3/6/24: DARE BOC RESULTS: CREEF UPSETS OVERMAN; BURRUS BESTS BASNIGHT, IN PRIMARY ELECTION, RECEIVING LESS THAN 9 PERCENT OF COUNTY ELECTORATE’S SUPPORT TO WIN SEATS ON BOARD. WOODARD WINS, BUT FACES OPPOSITION IN NOVEMBER.  

About 25 percent of Dare County’s registered voters cast ballots in yesterday’s primary election, a turnout that, although typical for primaries, resulted in two Republican candidates for the Dare County Board of Commissioners (BOC)—newcomers Carson Creef and Michael Burrus—winning seats on the seven-member board with less than 9 percent of the electorate’s support.

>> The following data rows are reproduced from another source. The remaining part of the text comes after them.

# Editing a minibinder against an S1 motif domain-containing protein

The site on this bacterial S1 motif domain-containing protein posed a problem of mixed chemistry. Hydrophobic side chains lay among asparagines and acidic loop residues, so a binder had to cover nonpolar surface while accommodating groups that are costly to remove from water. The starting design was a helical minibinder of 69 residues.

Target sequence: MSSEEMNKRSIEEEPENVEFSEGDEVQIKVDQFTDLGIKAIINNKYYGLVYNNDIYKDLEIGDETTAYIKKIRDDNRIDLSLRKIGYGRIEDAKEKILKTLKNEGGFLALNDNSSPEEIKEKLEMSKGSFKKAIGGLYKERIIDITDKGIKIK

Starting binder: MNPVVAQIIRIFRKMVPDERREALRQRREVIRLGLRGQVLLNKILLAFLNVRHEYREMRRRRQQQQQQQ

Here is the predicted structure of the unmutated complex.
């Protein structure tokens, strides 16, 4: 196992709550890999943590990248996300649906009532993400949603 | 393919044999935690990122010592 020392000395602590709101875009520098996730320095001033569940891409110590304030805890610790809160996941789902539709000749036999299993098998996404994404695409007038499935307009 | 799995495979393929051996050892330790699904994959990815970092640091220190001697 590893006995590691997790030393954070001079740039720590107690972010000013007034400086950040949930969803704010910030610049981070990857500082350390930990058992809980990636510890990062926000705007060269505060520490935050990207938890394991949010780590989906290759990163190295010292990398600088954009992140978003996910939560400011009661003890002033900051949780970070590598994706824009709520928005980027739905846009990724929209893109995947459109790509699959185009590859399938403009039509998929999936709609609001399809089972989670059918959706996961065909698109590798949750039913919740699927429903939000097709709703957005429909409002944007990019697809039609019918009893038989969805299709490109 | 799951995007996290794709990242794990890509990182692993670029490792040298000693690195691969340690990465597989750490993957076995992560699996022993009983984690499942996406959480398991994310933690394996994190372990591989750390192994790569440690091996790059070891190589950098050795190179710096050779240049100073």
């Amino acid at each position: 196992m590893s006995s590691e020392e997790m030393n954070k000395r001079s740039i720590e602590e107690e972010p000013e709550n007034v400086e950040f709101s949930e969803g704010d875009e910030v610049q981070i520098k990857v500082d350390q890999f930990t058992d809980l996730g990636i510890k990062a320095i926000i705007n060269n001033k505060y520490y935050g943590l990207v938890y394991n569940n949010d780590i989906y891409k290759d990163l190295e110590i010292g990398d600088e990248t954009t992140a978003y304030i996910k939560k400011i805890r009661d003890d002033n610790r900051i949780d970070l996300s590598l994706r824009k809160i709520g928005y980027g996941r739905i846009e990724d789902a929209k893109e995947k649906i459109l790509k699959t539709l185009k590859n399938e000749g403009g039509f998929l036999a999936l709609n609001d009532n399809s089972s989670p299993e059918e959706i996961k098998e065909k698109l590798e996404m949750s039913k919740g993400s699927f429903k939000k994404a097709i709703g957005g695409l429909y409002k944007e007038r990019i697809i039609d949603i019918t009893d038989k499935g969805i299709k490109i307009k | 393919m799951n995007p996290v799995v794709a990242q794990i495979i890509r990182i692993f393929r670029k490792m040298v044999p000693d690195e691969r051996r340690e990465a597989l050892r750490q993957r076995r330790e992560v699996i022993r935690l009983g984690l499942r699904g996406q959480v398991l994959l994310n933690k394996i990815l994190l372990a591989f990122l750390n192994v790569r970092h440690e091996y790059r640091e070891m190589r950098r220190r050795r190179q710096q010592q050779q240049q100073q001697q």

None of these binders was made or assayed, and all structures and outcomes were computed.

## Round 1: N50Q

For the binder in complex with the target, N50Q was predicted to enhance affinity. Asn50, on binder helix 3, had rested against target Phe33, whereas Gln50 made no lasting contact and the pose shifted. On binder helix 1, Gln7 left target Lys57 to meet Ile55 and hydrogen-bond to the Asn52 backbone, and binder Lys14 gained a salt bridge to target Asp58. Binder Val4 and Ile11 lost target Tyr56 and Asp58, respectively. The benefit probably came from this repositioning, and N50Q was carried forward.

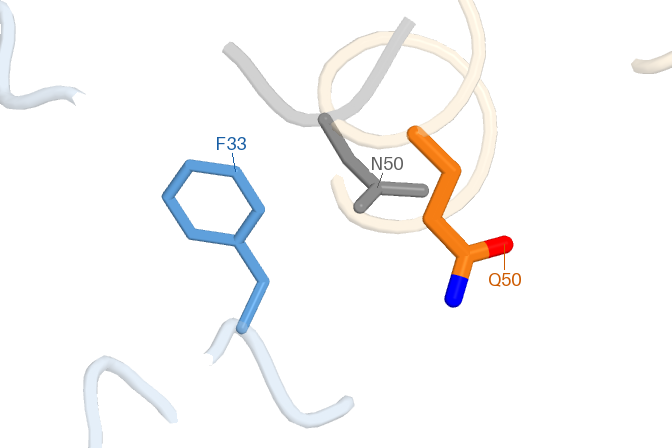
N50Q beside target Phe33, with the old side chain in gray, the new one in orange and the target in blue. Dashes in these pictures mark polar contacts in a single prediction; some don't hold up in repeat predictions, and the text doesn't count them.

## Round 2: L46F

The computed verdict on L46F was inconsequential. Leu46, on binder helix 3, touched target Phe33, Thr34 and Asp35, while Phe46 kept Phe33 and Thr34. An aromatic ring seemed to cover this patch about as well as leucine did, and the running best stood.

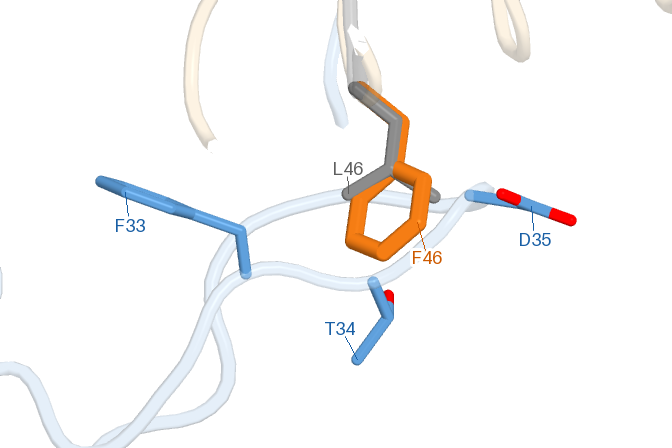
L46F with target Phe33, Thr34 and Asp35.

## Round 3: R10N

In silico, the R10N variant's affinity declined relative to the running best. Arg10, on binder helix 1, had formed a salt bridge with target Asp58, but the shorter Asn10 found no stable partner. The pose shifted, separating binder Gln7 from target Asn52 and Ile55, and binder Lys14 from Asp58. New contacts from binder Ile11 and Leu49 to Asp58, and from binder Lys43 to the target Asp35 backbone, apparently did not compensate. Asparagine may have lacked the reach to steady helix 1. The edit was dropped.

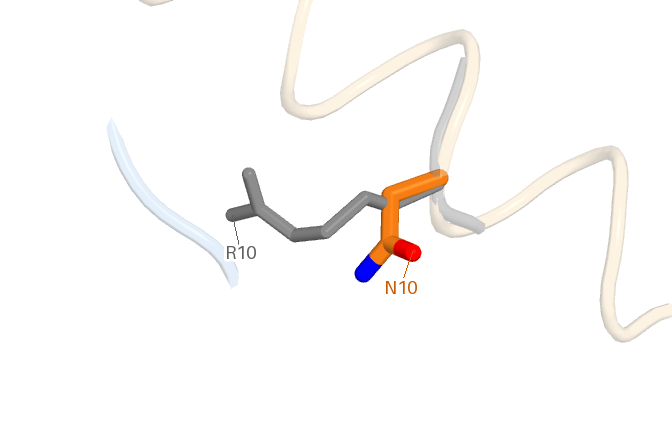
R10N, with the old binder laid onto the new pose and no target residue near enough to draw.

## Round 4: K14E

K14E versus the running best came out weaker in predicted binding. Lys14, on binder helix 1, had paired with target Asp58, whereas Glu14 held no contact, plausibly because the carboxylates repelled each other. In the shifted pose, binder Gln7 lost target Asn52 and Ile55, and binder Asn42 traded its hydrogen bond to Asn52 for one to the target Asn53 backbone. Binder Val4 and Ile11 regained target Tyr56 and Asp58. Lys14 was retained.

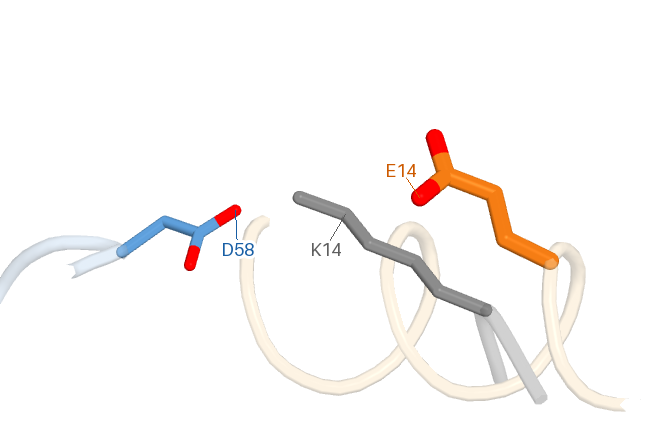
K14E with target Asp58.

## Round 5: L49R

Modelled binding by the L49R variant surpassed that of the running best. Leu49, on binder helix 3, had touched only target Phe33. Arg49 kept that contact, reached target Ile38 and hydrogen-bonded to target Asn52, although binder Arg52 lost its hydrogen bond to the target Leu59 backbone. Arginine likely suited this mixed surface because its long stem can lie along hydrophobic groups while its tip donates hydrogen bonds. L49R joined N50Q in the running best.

Republican Robert L. Woodard, Sr., the longtime chairperson of the BOC, had a stronger showing in his primary race, garnering about 10 percent of the Dare County electorate in his defeat of newcomer Christian Thomas Hayman. Unlike Mr. Creef and Mr. Burrus, however, Mr. Woodard has a Democratic opponent in the November general election.   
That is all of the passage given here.